Amit Khera, um cardiologista que não participou do estudo, considerou-o único e importante. Ele disse que a maioria das pessoas não deve se preocupar com o potencial do café causar palpitações porque em adultos saudáveis não há indicação de que sejam perigosos. Mas ele alertou que as descobertas não se aplicam necessariamente a pessoas com doenças cardíacas.
“Em pessoas saudáveis com corações normais, é o que eu chamaria de um problema de qualidade de vida, não um problema de risco de vida”, disse Khera, diretor do programa de cardiologia preventiva do Southwestern Medical Center da Universidade do Texas. “Se você sente que seu coração está falhando e isso o incomoda, então, com base nos resultados desses estudos, cortar o café pode reduzir esses sintomas.”
Peter Kistler, especialista em distúrbios do ritmo cardíaco que estuda os efeitos do café na saúde, disse que, embora as pessoas tenham experimentado mais contrações ventriculares prematuras nos dias em que bebiam café, a incidência era baixa e as palpitações “inteiramente benignas”.
“As pessoas devem ter certeza de que o café é seguro e faz parte de uma dieta saudável”, disse Kistler, chefe de pesquisa de eletrofisiologia clínica do Baker Heart and Diabetes Institute, em Melbourne, na Austrália.
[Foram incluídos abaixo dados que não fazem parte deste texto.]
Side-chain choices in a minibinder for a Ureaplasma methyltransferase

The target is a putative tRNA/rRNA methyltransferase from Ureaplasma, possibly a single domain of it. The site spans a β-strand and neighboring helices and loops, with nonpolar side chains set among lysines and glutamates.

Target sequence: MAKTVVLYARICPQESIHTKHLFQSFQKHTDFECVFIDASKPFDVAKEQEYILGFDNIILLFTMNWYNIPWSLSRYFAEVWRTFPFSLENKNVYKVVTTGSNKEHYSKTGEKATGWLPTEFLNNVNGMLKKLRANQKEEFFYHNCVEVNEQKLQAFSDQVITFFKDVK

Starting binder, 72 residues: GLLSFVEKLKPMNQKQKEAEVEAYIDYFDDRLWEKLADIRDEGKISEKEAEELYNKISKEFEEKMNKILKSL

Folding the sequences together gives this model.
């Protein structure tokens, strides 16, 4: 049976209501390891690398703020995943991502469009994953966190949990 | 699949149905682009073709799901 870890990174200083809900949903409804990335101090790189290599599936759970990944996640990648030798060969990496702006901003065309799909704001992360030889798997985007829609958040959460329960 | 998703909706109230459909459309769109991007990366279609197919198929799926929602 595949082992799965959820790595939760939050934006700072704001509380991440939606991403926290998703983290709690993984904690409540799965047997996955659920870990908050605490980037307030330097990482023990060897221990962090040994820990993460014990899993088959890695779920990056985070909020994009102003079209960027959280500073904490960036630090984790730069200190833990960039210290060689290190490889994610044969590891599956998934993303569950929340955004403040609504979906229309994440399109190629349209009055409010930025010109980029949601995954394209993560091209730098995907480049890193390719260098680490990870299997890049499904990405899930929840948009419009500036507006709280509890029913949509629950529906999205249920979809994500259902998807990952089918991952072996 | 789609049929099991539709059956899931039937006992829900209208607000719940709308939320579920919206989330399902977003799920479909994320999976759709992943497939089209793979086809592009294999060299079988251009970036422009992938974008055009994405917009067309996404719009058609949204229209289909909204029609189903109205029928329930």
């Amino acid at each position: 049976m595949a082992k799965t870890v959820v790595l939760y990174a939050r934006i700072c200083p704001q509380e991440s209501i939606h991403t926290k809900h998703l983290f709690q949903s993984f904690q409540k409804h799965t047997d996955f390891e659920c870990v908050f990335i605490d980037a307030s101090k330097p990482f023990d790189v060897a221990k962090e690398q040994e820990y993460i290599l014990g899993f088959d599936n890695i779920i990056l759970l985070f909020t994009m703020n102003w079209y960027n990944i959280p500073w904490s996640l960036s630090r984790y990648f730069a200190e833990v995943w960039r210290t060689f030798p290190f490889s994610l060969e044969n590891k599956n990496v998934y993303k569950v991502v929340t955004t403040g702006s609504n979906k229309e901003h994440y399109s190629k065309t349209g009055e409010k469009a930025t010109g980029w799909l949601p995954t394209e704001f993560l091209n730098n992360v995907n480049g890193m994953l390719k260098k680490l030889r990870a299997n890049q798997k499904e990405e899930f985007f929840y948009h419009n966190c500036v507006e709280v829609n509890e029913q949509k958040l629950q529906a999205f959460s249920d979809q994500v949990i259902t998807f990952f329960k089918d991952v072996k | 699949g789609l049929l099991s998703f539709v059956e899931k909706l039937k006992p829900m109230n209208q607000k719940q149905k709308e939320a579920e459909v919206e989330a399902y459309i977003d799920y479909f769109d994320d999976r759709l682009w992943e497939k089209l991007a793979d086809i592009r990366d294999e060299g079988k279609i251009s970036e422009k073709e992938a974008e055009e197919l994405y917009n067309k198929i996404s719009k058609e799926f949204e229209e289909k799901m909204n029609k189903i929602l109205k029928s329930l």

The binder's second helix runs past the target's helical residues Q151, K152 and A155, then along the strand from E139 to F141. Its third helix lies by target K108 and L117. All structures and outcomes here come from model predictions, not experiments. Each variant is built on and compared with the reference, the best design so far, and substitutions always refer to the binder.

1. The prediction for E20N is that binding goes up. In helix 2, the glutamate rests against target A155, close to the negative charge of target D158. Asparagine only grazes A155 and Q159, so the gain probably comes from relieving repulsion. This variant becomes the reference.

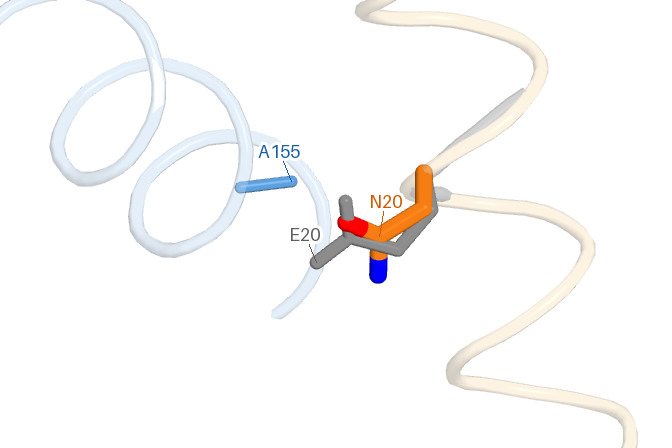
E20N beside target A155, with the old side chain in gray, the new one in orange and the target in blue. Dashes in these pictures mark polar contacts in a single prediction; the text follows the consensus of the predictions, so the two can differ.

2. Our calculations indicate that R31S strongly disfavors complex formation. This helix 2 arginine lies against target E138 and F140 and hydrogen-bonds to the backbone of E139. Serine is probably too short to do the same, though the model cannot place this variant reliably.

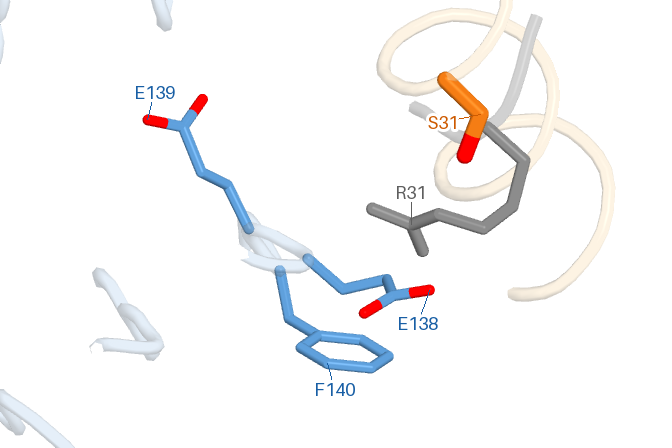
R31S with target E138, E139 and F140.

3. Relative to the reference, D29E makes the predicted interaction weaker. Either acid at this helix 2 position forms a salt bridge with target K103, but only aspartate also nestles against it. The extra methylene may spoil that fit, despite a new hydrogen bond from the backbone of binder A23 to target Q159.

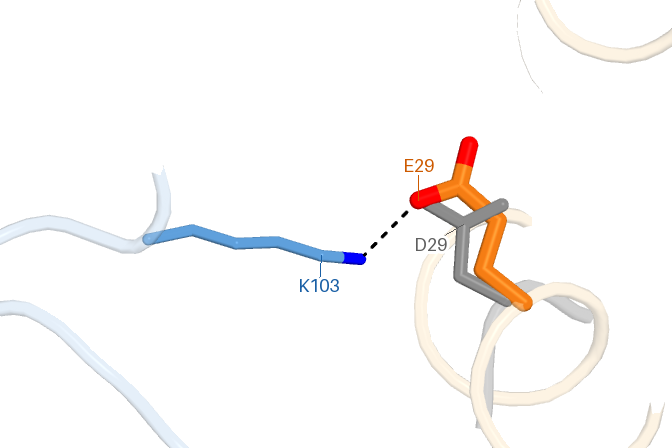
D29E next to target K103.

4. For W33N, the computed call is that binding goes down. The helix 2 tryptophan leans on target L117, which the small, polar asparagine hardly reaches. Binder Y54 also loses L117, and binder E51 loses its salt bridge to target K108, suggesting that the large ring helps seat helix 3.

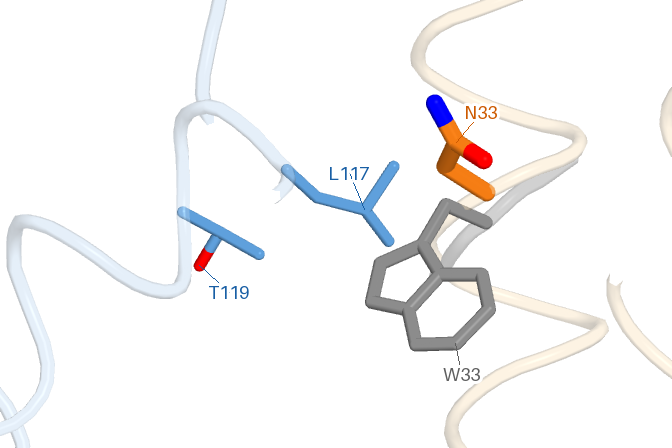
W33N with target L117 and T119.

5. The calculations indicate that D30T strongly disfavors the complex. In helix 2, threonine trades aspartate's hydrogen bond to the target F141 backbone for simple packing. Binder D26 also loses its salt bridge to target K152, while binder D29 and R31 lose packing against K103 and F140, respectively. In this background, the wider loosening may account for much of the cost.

Marcus disse que a descoberta precisa de mais investigação. Enquanto isso, as pessoas devem adequar a ingestão de café às suas necessidades individuais. “Não existe um tamanho único para todas as prescrições ou recomendações”, acrescentou. “Realmente depende do indivíduo.”
Se você precisa de motivação para se exercitar, considere usar o café para lhe dar um impulso. Mas se você sofre de insônia ou se preocupa com o alto risco de desenvolver insuficiência cardíaca porque ocorre em sua família, considere reduzir, recomenda Marcus.